In order to protect it from this planned development, the appellant attempted in 2007 to register the field as a village green under s. 15 of the Commons Act 2006. A Village Green, as we have written before, is completely protected from development, even if planning permission has already been granted before it is declared a ‘Green’.

Nevertheless, even though the residents had used the field for the required 20 years for lawful sports and pastimes, the County Council rejected this application after accepting the conclusion of an independent inspector, Vivian Chapman QC. She concluded that although the use of the field met all of the other requirements of s. 15(2) of the 2006 Act, the local inhabitants’ use of the field for recreational purposes had been ‘by right’ and not ‘as of right’.

A subtle distinction, ‘as of right’ can be taken to mean without force, secrecy or permission, whilst ‘by right’ means by a formal statutory right. In this case, the inspector found that the land had been set out and maintained as a recreation ground under section 80 of the Housing Act 1936 (HA 1936) which reads as follows:

“(1)The powers of a local authority under this Part of this Act, to provide housing accommodation, shall include a power to provide and maintain, with the consent of the Minister and if desired jointly with any other person, in connection with any such housing accommodation, any building adapted for use as a shop, any recreation grounds or other buildings or land, which in the opinion of the Minister will serve a beneficial purpose in connection with the requirements of the persons for whom the housing accommodation is provided.”

It was accepted as a matter of fact that the land had been acquired by the local authority and laid out in connection with the council housing estate to the west. As a result, the land was used by these occupants ‘by right’, as the land was officially set aside for them, and not ‘as of right’ which they required to successfully register it as a village green.

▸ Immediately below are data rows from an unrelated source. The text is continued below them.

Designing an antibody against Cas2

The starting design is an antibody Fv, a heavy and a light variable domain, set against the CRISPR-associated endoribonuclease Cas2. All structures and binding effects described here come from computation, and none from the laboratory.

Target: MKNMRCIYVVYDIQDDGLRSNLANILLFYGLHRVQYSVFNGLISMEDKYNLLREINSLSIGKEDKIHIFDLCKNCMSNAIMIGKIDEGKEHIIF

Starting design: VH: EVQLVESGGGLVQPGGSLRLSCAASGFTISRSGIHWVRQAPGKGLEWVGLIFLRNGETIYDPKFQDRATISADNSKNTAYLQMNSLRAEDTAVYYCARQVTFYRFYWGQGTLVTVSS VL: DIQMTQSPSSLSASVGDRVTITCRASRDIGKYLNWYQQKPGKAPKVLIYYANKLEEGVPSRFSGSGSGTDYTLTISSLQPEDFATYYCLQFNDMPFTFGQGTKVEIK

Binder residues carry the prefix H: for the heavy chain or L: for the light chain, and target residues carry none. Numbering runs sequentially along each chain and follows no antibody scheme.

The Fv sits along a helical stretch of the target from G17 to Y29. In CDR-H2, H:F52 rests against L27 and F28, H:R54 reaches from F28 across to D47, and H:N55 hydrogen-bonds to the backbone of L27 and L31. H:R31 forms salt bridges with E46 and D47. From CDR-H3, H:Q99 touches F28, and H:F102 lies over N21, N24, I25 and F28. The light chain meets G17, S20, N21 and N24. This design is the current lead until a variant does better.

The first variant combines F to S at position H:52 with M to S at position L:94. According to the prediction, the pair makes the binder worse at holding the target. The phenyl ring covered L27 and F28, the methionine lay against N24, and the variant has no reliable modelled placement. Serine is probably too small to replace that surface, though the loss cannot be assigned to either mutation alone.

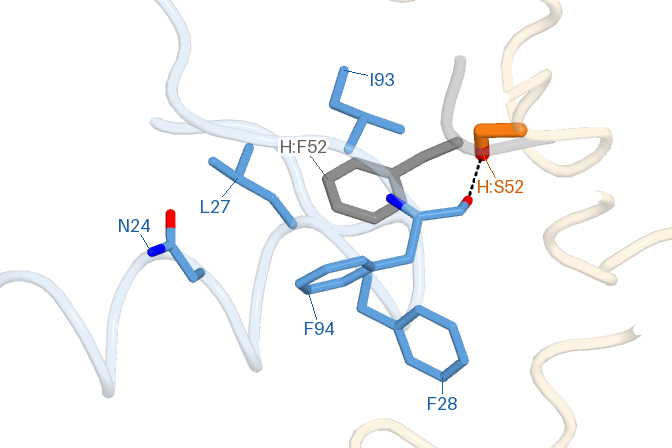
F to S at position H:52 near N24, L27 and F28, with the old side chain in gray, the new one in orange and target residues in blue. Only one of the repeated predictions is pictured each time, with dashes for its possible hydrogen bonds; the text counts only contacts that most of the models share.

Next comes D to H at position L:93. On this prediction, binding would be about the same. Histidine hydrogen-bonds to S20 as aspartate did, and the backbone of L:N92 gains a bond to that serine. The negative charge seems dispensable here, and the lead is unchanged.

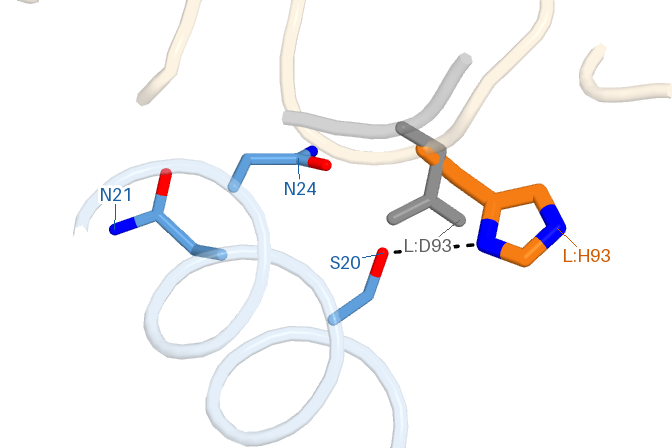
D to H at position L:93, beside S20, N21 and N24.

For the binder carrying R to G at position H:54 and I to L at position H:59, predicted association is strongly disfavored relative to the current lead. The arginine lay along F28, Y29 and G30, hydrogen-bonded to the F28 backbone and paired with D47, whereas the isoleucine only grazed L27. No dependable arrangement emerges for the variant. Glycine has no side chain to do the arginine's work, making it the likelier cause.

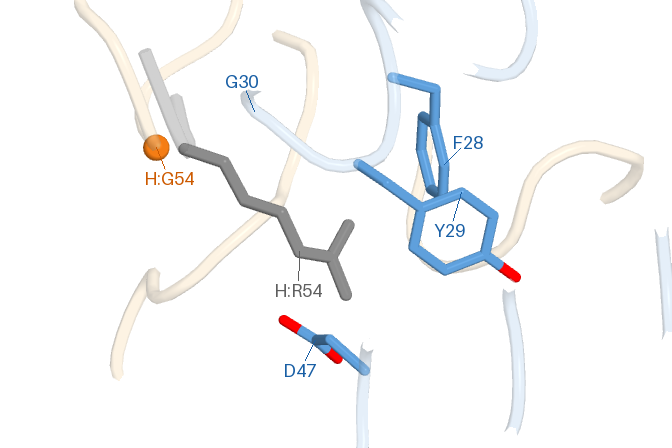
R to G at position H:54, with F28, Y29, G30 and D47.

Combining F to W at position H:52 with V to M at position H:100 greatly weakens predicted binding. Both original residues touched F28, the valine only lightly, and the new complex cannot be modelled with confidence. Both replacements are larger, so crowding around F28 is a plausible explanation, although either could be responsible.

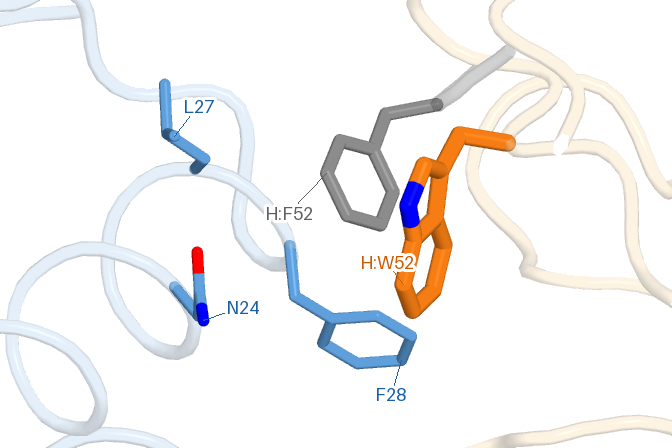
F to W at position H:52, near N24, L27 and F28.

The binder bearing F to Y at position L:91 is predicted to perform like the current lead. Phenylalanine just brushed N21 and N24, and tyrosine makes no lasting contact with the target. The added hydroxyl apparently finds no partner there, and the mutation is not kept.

The result in this instance will be that plans for development will move ahead unhindered. In the wider legal context, however, this decision is potentially of broad application as there will be many instances where land has been laid out by local authorities under section 80 of the HA 1936 or section 12 of the Housing Act 1985 (which is materially the same) and is now subject to the growing demand for development.

Following the path of this precedent, entitlement to use land under these sections will prevent registration of the land as a town or village green under the Commons Act 2006, thus removing another obstacle to the development of land previously in public use.